- **Task requirements**
Pull every line holding the word "SKSKGMSREEKIAYGAEILEANPQVFRQLSNNLGQPYDSPREMAEELAELGKIDDFLEHEESR" out of the data and copy it.

(Data listing begins)

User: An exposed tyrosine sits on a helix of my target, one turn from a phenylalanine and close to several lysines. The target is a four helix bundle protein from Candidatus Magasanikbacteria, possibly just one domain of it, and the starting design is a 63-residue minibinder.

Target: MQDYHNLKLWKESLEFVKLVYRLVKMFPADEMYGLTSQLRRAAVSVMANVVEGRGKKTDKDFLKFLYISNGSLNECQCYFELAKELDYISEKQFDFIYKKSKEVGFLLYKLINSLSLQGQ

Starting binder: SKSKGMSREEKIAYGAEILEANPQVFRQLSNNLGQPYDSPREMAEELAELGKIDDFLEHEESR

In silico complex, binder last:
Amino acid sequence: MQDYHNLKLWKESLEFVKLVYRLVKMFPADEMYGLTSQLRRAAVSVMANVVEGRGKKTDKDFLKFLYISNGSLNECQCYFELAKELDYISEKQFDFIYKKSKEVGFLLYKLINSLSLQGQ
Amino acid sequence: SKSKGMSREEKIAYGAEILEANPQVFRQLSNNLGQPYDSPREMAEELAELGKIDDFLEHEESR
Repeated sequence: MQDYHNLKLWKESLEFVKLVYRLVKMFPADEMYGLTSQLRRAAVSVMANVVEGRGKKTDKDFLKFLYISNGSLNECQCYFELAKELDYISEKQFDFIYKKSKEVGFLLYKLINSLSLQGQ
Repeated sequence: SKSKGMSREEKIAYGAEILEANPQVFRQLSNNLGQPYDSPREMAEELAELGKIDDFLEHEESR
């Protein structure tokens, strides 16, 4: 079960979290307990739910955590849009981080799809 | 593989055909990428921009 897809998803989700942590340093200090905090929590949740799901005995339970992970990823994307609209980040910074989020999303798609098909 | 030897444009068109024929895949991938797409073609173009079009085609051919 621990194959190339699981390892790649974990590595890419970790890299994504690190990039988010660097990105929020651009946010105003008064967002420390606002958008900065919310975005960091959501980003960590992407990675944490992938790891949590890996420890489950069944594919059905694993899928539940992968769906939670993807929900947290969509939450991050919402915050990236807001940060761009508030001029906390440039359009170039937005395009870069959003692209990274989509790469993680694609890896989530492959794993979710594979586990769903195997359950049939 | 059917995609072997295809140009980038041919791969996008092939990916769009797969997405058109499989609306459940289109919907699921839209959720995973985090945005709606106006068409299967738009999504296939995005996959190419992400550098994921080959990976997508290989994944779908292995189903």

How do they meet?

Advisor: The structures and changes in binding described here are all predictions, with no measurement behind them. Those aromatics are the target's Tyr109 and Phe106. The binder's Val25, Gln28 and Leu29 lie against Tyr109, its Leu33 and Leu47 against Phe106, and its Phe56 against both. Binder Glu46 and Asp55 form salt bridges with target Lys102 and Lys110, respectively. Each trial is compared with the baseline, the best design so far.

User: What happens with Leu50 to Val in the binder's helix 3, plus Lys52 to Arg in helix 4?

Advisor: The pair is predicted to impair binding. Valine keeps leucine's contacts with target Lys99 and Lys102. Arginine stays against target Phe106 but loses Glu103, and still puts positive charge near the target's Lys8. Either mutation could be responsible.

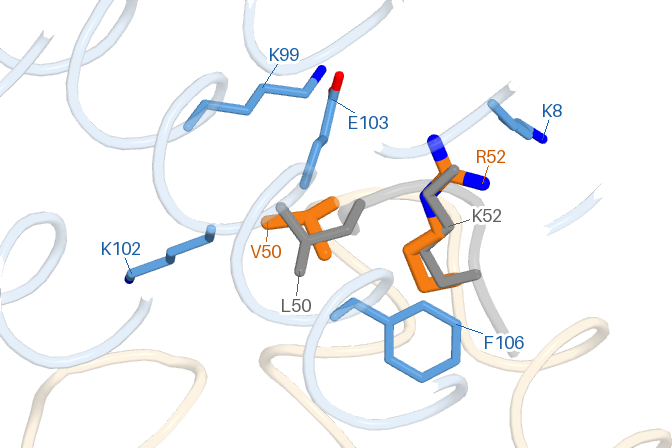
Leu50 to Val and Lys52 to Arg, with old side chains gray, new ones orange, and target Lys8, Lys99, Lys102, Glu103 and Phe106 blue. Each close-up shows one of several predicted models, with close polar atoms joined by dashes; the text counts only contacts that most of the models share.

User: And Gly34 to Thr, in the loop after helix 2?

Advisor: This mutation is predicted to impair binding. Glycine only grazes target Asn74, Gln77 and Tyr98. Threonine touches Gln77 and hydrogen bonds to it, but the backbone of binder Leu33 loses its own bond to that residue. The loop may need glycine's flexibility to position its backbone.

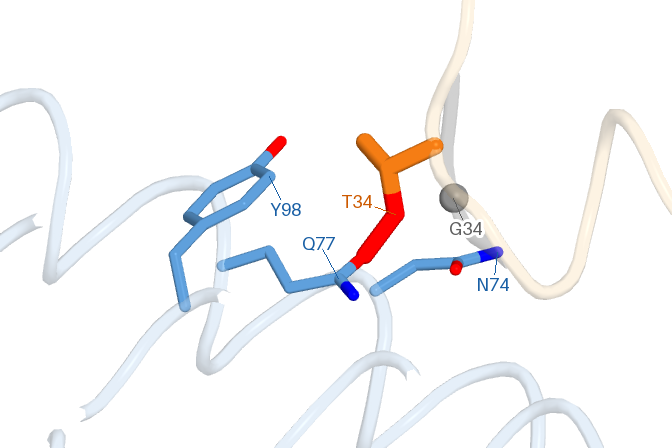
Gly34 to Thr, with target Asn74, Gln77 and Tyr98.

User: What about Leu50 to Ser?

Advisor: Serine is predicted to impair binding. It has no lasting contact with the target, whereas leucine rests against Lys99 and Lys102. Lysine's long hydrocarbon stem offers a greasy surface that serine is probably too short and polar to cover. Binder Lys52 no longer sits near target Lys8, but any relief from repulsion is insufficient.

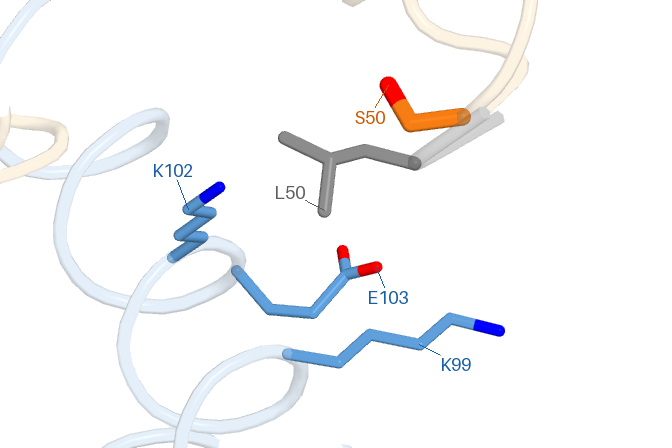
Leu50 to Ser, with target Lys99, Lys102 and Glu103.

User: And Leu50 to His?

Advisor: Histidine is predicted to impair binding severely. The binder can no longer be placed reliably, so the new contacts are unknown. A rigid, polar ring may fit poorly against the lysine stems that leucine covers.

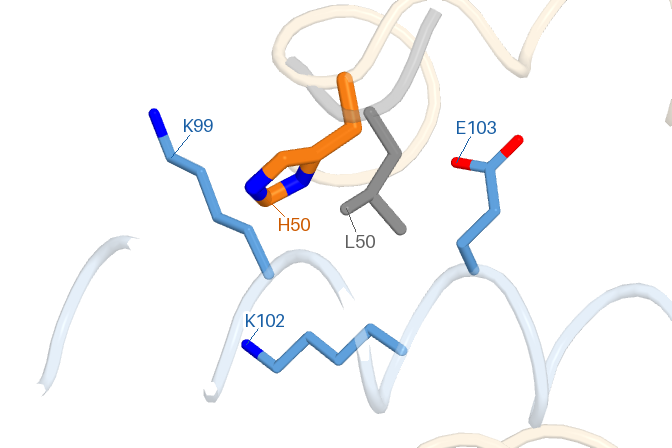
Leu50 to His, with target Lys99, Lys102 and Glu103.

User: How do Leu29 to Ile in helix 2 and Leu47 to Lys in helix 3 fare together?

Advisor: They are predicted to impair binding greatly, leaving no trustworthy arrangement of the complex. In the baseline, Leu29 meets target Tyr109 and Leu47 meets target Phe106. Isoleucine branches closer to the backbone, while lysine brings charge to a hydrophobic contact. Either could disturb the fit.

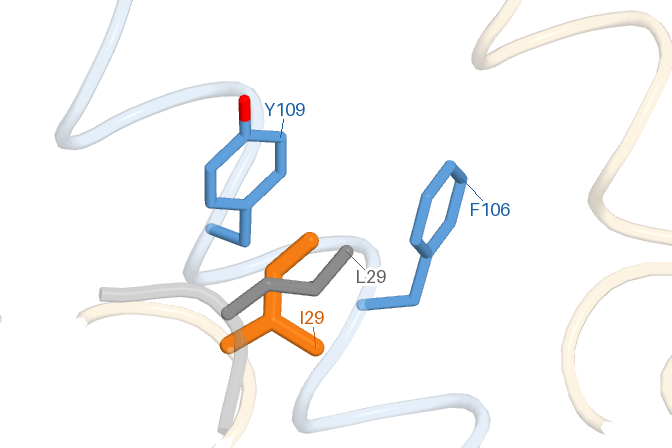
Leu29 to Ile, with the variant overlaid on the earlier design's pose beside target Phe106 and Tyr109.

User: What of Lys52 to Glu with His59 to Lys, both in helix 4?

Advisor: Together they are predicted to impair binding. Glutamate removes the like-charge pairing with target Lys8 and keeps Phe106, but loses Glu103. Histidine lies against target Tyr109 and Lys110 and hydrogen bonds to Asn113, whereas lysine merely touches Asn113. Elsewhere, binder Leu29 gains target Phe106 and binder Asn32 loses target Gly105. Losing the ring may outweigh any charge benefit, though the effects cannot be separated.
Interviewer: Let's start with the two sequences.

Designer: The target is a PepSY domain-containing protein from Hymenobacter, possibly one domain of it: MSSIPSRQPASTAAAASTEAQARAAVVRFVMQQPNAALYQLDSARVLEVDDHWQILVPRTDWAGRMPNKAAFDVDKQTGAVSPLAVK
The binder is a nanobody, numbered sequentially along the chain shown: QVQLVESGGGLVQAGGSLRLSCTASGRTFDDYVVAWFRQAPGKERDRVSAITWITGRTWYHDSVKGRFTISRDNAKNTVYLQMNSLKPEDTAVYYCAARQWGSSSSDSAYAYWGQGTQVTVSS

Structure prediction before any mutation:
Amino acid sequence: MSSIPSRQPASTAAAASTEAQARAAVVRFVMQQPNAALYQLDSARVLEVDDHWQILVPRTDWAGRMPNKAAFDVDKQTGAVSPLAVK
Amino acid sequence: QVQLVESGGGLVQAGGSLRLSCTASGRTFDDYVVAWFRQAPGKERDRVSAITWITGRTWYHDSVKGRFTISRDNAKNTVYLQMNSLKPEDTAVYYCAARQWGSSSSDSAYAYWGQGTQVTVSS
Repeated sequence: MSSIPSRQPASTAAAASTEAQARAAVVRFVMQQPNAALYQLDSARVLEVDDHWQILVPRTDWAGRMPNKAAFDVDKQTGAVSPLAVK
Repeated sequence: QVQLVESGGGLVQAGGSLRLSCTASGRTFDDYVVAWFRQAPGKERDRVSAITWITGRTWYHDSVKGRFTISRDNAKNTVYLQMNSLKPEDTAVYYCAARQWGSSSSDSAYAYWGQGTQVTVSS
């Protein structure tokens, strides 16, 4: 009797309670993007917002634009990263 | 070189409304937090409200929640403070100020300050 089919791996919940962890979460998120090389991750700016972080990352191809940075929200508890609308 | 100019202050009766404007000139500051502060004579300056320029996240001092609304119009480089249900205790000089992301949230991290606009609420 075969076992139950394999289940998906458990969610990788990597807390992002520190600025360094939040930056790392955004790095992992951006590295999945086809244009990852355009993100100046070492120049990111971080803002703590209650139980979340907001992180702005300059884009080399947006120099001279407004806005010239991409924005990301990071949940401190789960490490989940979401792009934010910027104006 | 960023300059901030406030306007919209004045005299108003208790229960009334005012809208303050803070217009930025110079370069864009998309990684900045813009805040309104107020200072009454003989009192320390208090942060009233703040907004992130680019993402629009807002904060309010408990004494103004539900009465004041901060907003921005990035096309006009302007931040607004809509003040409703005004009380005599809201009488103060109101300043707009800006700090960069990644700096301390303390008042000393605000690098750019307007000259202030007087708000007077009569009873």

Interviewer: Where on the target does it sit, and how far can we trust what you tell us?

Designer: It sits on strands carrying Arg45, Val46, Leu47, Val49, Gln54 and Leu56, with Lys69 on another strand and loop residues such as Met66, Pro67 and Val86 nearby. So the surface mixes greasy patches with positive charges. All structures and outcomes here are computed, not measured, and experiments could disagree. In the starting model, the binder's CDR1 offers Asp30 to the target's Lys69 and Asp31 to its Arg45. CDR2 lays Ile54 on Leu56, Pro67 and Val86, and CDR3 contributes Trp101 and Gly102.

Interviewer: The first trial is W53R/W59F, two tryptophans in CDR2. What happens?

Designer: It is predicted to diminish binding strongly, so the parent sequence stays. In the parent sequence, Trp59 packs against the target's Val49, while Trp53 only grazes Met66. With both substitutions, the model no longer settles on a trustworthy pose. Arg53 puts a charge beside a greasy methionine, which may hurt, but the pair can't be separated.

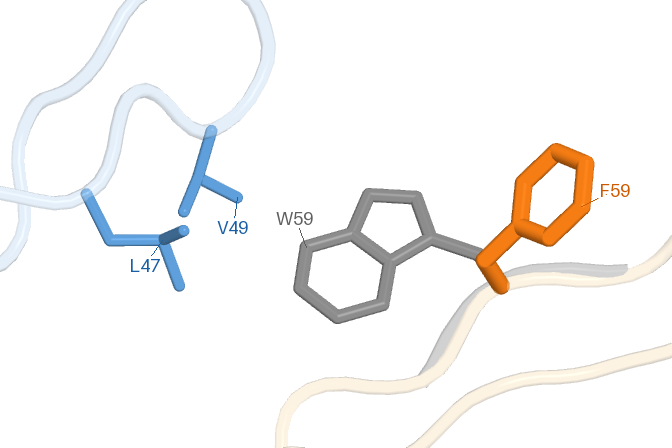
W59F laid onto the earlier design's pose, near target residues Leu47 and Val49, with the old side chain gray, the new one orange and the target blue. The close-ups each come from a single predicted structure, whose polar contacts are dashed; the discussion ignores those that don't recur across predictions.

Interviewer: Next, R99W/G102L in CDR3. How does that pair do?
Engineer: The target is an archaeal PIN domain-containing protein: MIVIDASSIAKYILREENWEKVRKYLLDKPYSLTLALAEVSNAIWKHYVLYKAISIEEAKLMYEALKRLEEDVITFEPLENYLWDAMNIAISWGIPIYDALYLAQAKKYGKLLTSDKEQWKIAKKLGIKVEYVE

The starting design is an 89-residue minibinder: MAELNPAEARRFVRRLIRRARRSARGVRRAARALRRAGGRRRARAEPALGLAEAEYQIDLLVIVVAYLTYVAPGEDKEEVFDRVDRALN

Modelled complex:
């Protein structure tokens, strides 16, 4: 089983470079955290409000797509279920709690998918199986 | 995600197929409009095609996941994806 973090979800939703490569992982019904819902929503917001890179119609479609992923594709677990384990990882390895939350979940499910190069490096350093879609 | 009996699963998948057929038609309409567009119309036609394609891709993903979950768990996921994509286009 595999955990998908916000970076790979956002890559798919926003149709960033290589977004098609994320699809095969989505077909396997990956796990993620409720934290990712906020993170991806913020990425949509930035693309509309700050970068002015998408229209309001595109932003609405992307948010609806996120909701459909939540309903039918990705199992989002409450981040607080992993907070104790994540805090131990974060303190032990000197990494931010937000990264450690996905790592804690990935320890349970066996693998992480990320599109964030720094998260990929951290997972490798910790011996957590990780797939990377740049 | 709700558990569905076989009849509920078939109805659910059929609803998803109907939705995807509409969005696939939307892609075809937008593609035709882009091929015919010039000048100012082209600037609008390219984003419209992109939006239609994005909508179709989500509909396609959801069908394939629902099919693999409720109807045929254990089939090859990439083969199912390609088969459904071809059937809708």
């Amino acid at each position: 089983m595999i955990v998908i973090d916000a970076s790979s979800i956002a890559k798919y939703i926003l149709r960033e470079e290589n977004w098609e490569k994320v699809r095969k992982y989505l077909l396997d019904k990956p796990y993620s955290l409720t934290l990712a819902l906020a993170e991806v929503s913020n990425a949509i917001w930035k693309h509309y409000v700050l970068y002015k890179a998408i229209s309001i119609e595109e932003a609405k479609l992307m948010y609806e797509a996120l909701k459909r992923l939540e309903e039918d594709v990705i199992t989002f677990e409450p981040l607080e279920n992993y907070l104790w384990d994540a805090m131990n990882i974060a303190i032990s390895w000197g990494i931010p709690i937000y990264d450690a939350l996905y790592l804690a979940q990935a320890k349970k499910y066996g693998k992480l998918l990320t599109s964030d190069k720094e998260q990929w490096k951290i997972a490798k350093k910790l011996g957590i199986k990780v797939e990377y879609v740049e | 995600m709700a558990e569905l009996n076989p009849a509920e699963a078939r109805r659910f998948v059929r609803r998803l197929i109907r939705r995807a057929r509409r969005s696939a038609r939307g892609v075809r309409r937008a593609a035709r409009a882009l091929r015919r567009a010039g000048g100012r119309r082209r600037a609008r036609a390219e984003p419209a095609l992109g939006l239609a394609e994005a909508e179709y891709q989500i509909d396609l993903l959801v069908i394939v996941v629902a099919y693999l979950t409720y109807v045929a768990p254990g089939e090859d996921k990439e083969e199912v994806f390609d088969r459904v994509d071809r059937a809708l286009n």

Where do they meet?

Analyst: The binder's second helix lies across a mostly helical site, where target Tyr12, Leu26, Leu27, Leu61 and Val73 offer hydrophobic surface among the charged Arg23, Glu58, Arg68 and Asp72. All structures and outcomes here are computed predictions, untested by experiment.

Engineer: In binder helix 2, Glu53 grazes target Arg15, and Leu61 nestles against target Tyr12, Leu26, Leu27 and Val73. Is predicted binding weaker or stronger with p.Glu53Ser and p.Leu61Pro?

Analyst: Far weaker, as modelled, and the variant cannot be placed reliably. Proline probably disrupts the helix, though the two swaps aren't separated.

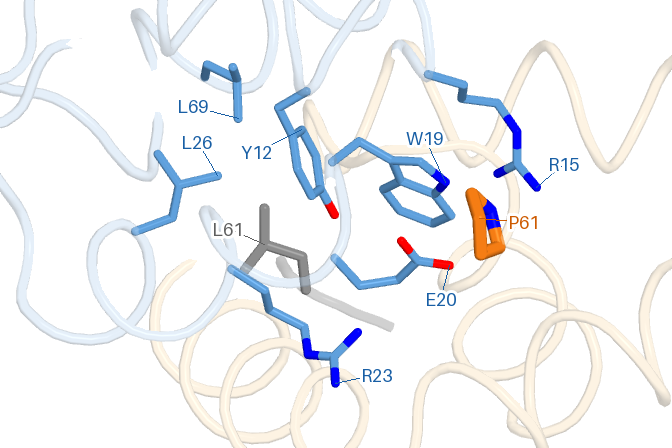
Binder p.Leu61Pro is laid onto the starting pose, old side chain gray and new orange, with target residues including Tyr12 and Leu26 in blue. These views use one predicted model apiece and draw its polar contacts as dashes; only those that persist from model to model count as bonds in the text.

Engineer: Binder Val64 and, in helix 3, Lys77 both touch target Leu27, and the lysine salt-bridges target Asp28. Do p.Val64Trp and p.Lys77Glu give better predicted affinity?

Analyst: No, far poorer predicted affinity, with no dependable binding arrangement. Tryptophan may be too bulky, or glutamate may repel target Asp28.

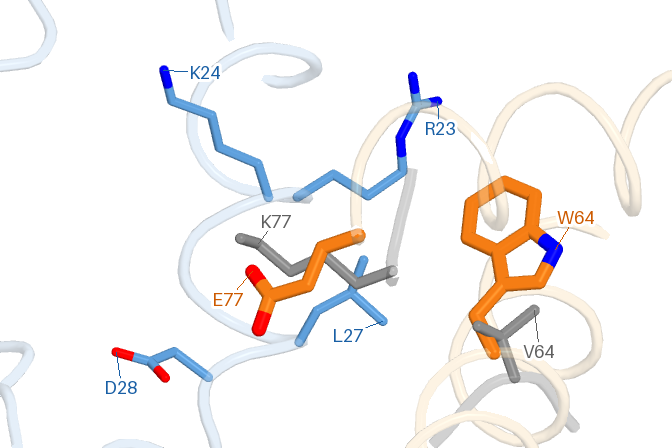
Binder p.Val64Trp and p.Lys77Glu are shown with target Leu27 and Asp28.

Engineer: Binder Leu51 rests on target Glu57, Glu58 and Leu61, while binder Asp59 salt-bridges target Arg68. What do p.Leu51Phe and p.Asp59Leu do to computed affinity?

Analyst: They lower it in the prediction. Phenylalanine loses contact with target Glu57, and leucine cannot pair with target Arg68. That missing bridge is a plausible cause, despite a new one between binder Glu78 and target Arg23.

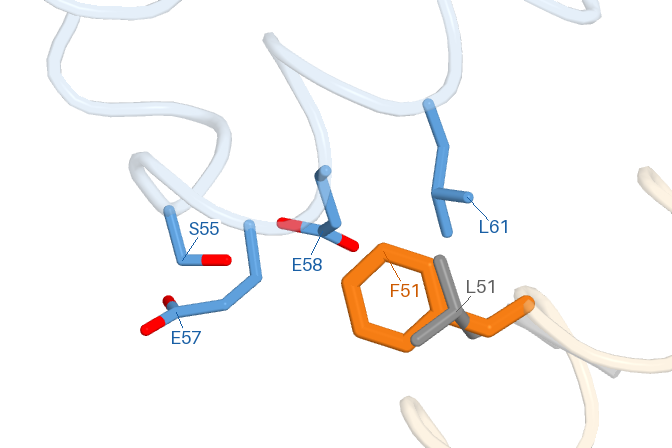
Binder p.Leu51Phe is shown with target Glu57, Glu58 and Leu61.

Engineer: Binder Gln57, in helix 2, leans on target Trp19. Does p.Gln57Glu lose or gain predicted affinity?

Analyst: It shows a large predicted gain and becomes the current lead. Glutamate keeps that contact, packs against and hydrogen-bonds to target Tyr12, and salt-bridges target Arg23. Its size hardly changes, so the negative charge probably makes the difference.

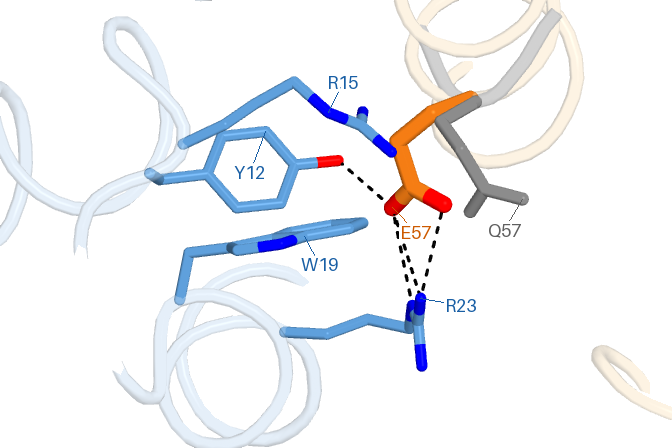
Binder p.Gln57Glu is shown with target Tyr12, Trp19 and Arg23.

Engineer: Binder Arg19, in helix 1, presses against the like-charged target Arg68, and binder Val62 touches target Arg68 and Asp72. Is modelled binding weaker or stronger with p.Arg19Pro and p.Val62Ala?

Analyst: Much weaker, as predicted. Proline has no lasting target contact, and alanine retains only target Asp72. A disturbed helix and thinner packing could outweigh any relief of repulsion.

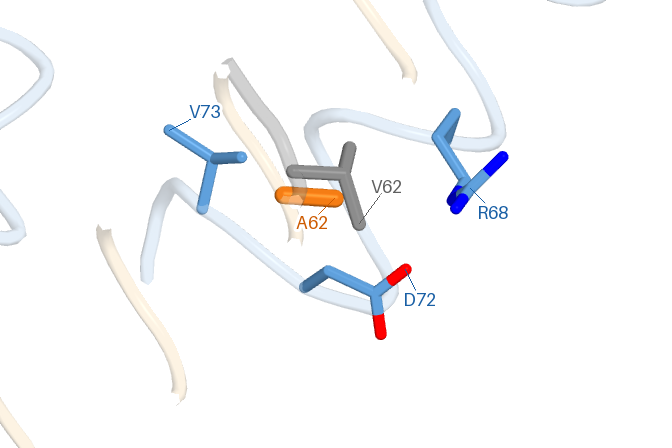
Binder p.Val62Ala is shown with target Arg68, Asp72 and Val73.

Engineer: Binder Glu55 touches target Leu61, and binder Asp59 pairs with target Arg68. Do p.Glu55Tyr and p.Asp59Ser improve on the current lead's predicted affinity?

(Data listing ends)

- **Response**
Starting binder: SKSKGMSREEKIAYGAEILEANPQVFRQLSNNLGQPYDSPREMAEELAELGKIDDFLEHEESR
Amino acid sequence: SKSKGMSREEKIAYGAEILEANPQVFRQLSNNLGQPYDSPREMAEELAELGKIDDFLEHEESR
Repeated sequence: SKSKGMSREEKIAYGAEILEANPQVFRQLSNNLGQPYDSPREMAEELAELGKIDDFLEHEESR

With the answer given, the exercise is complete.